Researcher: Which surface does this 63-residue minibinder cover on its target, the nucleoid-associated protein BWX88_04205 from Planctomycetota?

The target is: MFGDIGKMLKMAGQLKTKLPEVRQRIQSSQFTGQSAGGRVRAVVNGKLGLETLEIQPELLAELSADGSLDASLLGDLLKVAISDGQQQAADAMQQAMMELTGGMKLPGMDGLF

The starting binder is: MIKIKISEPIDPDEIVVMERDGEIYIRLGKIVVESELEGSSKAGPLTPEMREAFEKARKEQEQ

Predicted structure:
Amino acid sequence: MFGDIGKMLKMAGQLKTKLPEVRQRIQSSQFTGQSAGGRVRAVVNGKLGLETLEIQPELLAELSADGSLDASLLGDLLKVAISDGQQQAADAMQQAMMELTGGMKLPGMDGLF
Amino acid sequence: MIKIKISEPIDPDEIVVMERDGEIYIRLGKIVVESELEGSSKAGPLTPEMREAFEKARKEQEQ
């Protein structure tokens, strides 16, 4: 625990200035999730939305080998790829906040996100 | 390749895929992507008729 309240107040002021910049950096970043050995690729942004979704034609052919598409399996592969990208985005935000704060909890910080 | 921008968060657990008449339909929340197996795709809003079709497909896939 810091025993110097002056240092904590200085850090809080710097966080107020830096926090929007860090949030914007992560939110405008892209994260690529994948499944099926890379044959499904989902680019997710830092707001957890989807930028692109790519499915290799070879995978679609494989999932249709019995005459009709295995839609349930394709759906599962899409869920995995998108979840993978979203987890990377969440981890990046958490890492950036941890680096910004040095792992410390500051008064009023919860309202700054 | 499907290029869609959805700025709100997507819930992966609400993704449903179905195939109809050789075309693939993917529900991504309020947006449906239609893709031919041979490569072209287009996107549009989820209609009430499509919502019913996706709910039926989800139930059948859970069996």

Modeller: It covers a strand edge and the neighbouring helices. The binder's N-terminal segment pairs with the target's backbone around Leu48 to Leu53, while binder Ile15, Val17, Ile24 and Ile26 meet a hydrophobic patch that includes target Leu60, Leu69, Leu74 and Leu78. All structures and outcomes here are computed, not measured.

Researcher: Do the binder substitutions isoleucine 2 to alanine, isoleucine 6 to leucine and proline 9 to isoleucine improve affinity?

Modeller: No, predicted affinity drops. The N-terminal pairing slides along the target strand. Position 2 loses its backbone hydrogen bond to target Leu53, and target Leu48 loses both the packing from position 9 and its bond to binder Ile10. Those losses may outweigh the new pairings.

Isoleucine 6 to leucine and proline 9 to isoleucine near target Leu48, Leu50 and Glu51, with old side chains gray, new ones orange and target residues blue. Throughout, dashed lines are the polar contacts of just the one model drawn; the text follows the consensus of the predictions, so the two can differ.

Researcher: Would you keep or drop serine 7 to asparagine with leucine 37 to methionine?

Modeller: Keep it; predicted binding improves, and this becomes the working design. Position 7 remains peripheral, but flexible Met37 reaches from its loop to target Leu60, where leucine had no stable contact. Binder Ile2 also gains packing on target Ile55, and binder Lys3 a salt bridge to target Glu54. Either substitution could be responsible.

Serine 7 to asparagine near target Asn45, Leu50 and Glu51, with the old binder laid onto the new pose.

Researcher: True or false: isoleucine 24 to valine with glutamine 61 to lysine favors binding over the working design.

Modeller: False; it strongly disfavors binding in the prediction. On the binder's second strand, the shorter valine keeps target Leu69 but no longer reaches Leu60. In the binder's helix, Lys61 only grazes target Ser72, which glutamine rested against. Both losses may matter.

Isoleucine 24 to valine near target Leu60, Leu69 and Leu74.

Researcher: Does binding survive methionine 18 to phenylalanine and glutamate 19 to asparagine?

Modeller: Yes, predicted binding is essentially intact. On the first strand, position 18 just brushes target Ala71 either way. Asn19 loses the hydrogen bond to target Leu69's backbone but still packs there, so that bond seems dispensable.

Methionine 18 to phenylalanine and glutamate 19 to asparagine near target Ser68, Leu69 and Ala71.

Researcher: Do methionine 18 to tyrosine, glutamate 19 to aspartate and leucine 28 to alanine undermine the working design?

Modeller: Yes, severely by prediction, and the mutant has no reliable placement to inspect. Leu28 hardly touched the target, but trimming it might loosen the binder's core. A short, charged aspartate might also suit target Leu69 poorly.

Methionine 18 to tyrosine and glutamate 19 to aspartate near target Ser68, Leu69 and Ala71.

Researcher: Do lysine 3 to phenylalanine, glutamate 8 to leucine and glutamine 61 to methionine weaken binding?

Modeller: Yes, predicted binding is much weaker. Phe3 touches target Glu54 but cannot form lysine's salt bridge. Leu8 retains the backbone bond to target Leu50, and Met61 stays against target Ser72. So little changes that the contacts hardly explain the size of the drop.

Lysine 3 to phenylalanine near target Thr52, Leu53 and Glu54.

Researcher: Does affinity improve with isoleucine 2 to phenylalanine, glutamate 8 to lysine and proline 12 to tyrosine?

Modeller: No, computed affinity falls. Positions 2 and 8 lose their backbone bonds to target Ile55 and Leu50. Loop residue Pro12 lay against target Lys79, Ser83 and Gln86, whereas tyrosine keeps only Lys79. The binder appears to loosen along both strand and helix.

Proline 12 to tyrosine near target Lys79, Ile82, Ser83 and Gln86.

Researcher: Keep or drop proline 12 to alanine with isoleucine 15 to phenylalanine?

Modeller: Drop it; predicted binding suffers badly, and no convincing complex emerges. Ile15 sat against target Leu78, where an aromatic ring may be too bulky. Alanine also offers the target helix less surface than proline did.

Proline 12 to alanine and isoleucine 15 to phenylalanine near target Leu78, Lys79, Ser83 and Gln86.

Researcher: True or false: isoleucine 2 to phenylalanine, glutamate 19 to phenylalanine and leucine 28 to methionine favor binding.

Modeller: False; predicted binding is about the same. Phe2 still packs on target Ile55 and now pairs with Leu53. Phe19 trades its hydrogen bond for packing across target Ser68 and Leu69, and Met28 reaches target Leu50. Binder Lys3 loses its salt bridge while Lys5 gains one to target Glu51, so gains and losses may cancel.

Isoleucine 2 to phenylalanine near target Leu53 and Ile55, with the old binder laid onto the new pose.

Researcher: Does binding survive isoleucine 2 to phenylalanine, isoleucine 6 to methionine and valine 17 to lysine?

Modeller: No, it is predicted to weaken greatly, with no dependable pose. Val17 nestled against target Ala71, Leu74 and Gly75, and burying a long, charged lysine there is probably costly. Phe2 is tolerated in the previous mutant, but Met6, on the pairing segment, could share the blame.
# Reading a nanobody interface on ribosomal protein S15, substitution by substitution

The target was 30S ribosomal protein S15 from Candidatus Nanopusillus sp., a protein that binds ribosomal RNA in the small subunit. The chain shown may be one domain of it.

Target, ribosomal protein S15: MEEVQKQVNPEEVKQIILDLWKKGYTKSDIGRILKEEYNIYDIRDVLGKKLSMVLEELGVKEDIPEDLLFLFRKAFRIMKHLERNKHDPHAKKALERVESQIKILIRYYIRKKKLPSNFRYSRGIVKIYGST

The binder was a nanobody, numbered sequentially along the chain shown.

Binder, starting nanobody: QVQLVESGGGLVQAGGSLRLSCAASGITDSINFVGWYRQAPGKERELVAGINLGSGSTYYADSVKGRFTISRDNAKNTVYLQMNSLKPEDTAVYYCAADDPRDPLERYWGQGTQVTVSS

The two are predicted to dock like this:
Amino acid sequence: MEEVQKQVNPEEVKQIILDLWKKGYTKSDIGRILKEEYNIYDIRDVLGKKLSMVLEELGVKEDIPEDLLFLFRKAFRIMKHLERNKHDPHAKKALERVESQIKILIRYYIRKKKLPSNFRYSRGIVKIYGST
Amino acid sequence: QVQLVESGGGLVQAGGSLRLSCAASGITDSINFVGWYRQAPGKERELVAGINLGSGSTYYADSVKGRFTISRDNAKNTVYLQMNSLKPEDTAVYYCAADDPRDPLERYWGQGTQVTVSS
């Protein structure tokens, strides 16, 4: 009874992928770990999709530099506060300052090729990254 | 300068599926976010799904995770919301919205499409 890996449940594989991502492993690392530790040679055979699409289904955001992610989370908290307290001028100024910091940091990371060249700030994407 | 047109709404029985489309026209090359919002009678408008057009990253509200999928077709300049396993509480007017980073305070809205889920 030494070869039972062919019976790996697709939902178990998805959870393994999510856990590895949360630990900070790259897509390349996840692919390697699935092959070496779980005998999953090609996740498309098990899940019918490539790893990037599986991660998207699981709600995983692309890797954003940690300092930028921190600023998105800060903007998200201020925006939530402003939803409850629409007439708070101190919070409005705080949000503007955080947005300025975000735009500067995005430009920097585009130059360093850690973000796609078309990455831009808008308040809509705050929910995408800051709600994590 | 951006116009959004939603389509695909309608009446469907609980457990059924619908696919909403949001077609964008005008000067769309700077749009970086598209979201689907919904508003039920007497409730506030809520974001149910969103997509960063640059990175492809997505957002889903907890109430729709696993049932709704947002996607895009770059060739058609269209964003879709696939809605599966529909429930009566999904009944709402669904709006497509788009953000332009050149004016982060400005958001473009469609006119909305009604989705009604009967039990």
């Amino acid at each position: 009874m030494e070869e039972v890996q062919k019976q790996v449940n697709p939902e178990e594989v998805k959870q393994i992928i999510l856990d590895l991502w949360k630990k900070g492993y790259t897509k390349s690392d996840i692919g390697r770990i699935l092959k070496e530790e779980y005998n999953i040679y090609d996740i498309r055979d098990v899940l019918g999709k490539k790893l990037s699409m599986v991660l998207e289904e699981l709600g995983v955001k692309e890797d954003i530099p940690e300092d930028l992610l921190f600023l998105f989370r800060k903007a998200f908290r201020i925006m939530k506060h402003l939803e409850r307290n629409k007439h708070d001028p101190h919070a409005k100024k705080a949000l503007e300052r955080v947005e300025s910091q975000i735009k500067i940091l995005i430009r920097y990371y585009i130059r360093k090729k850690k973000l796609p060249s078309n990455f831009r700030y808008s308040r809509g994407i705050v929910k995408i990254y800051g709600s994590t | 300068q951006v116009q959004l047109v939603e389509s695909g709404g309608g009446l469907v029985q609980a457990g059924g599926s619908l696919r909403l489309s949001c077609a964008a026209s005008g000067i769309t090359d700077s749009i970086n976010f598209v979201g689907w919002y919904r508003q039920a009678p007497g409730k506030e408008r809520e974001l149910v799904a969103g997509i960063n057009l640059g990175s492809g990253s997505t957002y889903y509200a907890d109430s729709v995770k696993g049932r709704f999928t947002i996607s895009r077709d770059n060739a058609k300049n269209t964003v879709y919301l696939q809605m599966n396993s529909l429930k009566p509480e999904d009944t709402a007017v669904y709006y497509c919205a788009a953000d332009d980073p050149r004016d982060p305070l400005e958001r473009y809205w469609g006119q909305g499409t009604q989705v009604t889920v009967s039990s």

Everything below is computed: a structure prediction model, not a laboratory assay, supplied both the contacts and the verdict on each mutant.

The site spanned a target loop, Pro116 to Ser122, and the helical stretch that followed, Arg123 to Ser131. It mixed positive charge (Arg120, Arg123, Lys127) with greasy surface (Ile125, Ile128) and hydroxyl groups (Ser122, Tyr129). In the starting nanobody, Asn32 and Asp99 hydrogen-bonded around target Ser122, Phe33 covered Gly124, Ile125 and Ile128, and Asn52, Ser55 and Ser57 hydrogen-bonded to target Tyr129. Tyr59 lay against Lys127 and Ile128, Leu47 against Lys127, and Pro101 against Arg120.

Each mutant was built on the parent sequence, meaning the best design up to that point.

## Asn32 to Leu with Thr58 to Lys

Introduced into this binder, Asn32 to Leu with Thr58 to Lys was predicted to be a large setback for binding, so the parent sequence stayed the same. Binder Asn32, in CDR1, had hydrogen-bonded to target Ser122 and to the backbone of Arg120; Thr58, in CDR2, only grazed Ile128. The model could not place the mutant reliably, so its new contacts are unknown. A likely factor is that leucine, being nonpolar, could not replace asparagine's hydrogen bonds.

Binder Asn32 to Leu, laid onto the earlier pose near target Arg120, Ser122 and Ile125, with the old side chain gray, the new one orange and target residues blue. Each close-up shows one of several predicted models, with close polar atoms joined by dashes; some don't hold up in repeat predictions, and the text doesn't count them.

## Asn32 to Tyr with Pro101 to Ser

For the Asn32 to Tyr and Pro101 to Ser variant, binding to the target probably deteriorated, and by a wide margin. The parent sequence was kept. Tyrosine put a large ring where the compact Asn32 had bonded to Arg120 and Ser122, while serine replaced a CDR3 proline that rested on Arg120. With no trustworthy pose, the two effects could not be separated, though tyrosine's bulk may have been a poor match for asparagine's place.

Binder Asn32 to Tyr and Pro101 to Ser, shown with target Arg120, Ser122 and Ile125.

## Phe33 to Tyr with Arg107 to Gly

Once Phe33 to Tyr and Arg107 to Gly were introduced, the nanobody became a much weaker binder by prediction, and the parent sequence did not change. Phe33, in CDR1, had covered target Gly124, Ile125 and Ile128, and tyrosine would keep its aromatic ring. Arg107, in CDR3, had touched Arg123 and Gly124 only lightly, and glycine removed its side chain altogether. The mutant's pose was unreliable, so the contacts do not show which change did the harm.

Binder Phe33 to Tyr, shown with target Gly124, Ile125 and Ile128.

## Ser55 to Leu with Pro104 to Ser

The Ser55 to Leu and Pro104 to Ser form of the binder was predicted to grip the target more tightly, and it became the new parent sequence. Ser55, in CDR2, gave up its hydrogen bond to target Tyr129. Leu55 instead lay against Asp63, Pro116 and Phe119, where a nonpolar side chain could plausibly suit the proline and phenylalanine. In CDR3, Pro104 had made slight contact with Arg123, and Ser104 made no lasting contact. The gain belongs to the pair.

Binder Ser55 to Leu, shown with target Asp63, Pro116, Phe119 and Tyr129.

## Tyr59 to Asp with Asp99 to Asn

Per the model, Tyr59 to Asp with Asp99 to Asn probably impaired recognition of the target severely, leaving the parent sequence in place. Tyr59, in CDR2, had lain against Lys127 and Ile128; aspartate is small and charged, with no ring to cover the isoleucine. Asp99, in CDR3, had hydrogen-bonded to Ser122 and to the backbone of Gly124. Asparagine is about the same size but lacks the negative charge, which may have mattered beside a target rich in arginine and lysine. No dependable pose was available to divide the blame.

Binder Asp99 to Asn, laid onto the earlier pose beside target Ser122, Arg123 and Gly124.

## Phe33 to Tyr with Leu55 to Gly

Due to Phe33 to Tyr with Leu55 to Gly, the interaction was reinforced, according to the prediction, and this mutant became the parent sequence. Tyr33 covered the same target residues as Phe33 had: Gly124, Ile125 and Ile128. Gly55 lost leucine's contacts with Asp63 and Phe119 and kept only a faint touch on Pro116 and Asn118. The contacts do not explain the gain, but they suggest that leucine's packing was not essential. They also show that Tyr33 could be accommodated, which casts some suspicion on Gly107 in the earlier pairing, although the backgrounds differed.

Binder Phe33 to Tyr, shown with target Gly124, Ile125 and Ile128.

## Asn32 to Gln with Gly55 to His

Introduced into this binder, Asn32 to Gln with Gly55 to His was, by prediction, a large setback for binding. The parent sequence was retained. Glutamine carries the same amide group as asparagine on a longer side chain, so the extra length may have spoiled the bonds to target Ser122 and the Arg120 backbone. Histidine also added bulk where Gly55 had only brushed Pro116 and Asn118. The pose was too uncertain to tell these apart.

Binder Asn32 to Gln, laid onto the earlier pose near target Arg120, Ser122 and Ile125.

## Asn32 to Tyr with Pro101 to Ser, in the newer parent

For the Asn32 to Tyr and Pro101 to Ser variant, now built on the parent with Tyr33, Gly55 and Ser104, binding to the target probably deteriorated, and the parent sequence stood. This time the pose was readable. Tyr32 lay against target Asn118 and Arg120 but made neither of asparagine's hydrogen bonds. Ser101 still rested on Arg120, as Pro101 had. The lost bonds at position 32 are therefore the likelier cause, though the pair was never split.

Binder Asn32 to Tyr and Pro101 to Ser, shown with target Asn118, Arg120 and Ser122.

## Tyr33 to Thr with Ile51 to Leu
※
AIM OF THE EXERCISE: Retype word for word everything in the listing above from the line that holds "with target Arg120, Ser122 and Ile125." down to the line that holds "## Tyr59 to Asp with Asp99 to Asn". Keep both end lines and leave out the rest.

PROBLEM SOLUTION:
Binder Asn32 to Tyr and Pro101 to Ser, shown with target Arg120, Ser122 and Ile125.

## Phe33 to Tyr with Arg107 to Gly

Once Phe33 to Tyr and Arg107 to Gly were introduced, the nanobody became a much weaker binder by prediction, and the parent sequence did not change. Phe33, in CDR1, had covered target Gly124, Ile125 and Ile128, and tyrosine would keep its aromatic ring. Arg107, in CDR3, had touched Arg123 and Gly124 only lightly, and glycine removed its side chain altogether. The mutant's pose was unreliable, so the contacts do not show which change did the harm.

Binder Phe33 to Tyr, shown with target Gly124, Ile125 and Ile128.

## Ser55 to Leu with Pro104 to Ser

The Ser55 to Leu and Pro104 to Ser form of the binder was predicted to grip the target more tightly, and it became the new parent sequence. Ser55, in CDR2, gave up its hydrogen bond to target Tyr129. Leu55 instead lay against Asp63, Pro116 and Phe119, where a nonpolar side chain could plausibly suit the proline and phenylalanine. In CDR3, Pro104 had made slight contact with Arg123, and Ser104 made no lasting contact. The gain belongs to the pair.

Binder Ser55 to Leu, shown with target Asp63, Pro116, Phe119 and Tyr129.

## Tyr59 to Asp with Asp99 to Asn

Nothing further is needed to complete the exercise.